My experience is that most omissions in the schedules come about because the debtor doesn’t take the time to both read, and think, about the question asked and the answer proposed by counsel. Carelessness about the completeness of the schedules at best increases the cost of a bankruptcy proceeding; at worst, puts the discharge at risk.
Bankruptcy is a serious step, which should return a significant benefit to the debtor. It is worth the time to read before you sign.

May 1, 2007
The usual question for a bankruptcy attorney is “can I keep the (fill in the blank)”. Whether it’s a house, or a car, or a computer, clients want to know if filing bankruptcy will strip them of their “stuff” bought on time. Frequently the answer is that they can keep the asset as far as the bankruptcy system is concerned.
Whether they should keep the property is another question that I want to raise. Jed Berliner suggests that homeowners with recent adjustable rate mortgages may have no equity to preserve and would be better off letting the house go.

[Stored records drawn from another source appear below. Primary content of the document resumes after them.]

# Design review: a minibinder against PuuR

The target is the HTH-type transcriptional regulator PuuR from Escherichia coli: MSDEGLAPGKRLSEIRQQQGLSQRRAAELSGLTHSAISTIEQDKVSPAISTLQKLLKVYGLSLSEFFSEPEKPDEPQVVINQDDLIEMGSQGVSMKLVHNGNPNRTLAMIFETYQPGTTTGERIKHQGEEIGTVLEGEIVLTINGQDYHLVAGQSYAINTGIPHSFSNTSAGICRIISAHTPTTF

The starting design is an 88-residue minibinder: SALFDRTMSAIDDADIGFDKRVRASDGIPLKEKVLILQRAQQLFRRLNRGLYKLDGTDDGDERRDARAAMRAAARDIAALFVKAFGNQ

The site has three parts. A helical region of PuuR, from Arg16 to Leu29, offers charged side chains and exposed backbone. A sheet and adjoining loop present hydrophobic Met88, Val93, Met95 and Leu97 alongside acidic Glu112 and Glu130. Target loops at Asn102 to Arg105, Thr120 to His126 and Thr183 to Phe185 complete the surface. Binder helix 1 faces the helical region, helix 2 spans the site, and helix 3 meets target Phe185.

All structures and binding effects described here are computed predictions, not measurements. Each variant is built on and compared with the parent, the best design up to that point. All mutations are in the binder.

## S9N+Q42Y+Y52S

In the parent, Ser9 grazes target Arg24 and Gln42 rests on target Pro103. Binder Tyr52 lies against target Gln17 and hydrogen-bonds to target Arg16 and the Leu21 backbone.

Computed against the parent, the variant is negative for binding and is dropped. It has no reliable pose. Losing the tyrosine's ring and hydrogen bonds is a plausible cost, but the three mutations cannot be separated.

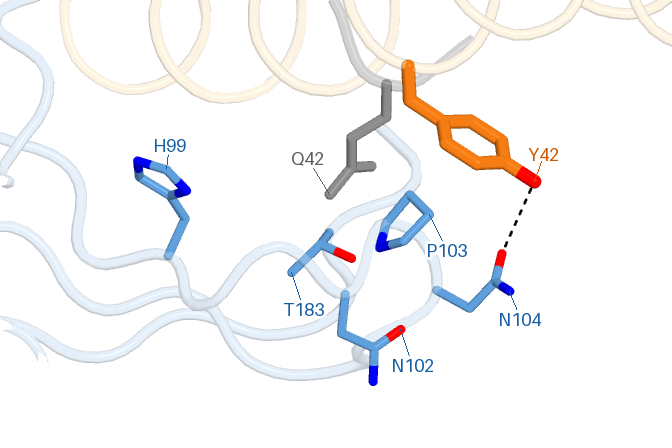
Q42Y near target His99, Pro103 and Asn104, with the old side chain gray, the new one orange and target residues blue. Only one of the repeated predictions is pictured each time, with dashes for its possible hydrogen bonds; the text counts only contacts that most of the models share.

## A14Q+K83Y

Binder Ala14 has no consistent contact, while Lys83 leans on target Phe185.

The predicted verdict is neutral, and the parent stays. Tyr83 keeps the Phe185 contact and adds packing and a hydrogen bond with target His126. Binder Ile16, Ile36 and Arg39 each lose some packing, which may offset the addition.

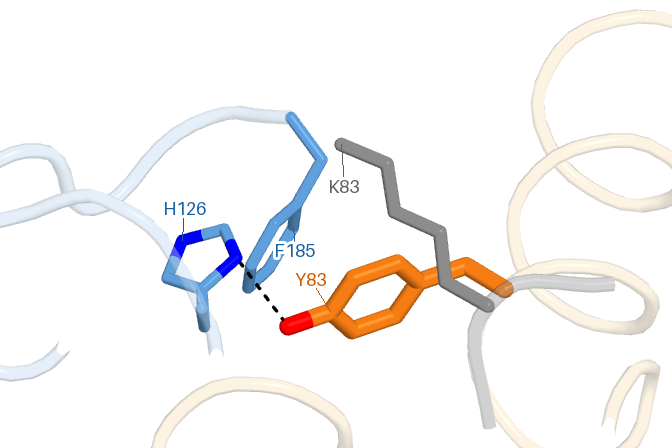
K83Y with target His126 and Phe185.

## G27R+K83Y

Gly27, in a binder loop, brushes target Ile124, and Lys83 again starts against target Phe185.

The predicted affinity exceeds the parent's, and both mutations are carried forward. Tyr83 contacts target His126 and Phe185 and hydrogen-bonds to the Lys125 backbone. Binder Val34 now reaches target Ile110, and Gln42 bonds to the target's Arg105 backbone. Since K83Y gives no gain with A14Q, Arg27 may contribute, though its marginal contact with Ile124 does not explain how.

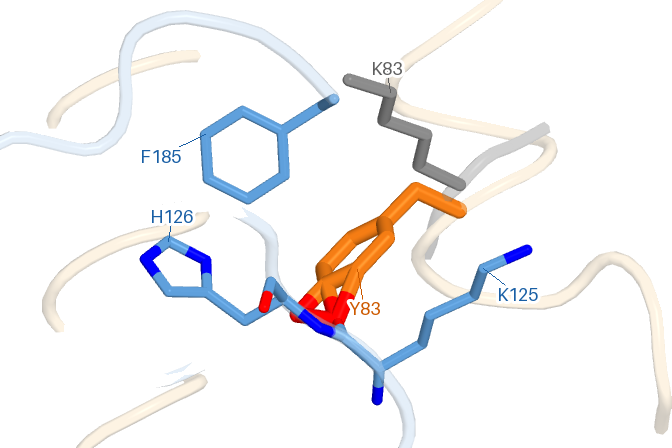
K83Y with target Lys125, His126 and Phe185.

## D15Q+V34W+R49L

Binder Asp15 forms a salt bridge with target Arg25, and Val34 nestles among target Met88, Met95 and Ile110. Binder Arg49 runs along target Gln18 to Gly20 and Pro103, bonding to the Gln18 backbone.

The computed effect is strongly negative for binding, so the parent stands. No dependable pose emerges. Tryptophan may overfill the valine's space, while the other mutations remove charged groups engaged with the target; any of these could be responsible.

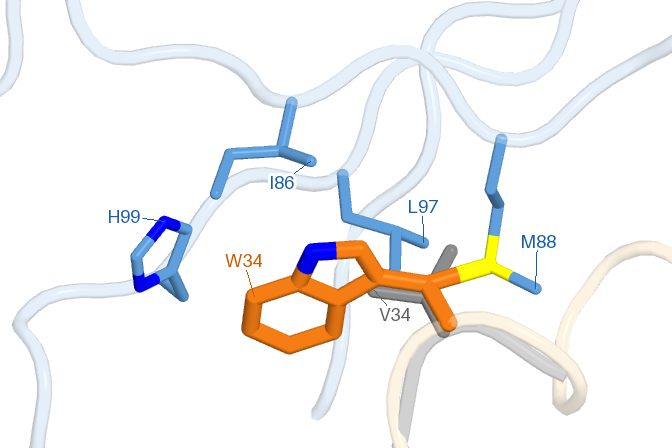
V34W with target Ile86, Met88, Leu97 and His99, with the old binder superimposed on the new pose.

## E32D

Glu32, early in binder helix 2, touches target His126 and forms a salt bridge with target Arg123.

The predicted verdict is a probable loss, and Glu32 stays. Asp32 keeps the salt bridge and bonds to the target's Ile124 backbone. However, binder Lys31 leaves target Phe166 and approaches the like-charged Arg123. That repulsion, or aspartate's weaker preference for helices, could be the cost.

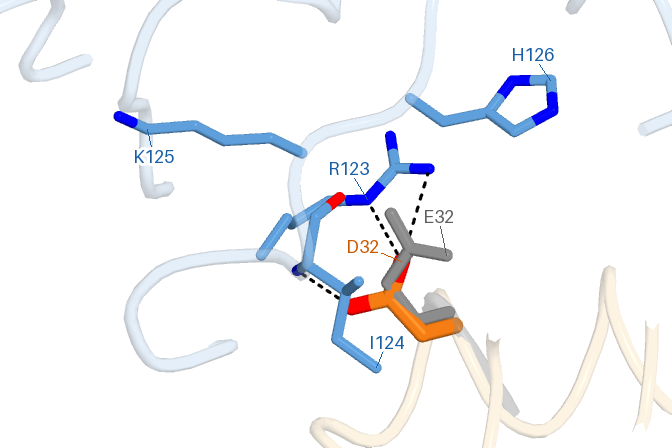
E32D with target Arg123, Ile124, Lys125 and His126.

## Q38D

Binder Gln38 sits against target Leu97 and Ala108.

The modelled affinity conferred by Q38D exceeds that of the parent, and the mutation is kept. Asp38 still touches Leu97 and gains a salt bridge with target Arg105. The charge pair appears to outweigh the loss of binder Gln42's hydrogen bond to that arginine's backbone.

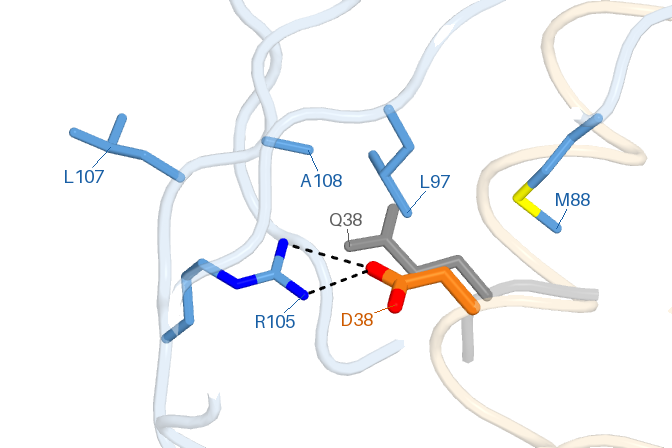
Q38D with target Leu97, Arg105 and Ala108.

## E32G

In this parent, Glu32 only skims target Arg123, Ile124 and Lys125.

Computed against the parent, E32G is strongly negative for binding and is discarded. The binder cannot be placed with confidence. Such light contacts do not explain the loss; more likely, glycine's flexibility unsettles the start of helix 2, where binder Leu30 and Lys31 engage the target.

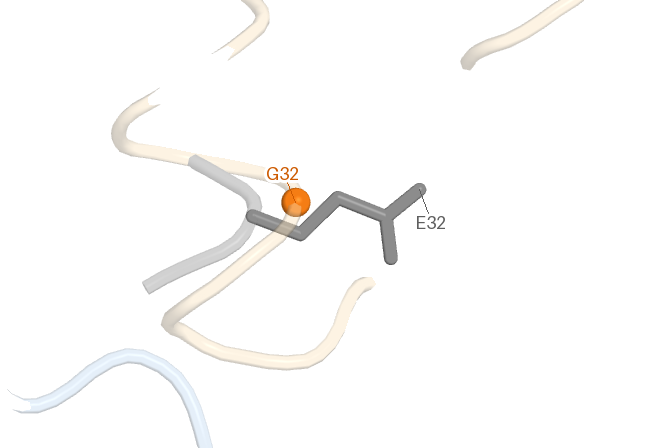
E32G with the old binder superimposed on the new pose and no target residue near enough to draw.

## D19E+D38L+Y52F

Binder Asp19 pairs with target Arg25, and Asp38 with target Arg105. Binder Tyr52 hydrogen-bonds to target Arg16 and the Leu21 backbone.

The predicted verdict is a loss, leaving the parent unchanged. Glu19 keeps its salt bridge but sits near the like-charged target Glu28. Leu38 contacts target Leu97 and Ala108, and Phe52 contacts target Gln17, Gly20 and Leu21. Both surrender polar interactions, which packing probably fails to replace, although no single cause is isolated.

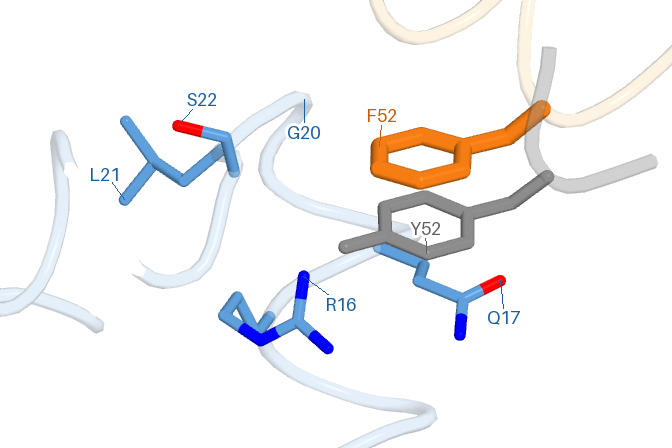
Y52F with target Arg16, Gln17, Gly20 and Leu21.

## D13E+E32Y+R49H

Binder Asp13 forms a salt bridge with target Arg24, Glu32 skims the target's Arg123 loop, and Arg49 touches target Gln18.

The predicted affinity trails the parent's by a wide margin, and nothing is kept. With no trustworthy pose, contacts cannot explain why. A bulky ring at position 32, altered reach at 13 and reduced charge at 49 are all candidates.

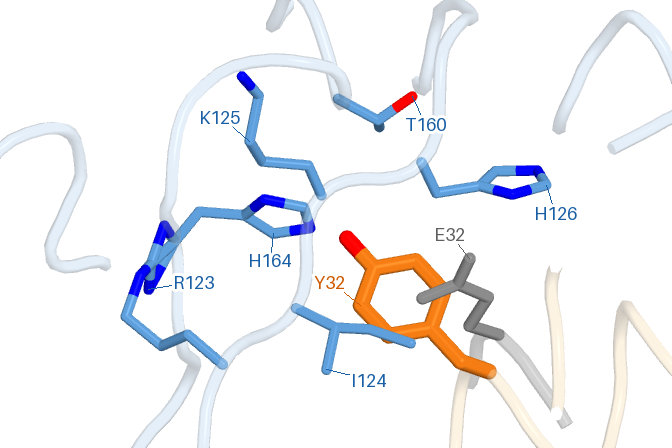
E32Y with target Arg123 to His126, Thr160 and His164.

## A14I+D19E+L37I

I would expand the analysis: if the choice is to pay $900/month to keep the current car on which you owe more than it’s now worth, what is point in keeping it? I wish for my clients a truly fresh start with living expenses they can afford. Paying more than something is worth clouds that fresh start.
It’s tough to surrender your purchases, but having filed bankruptcy should bring more clarity to financial considerations.
Paying more than the house or the car is worth may not be the wisest choice.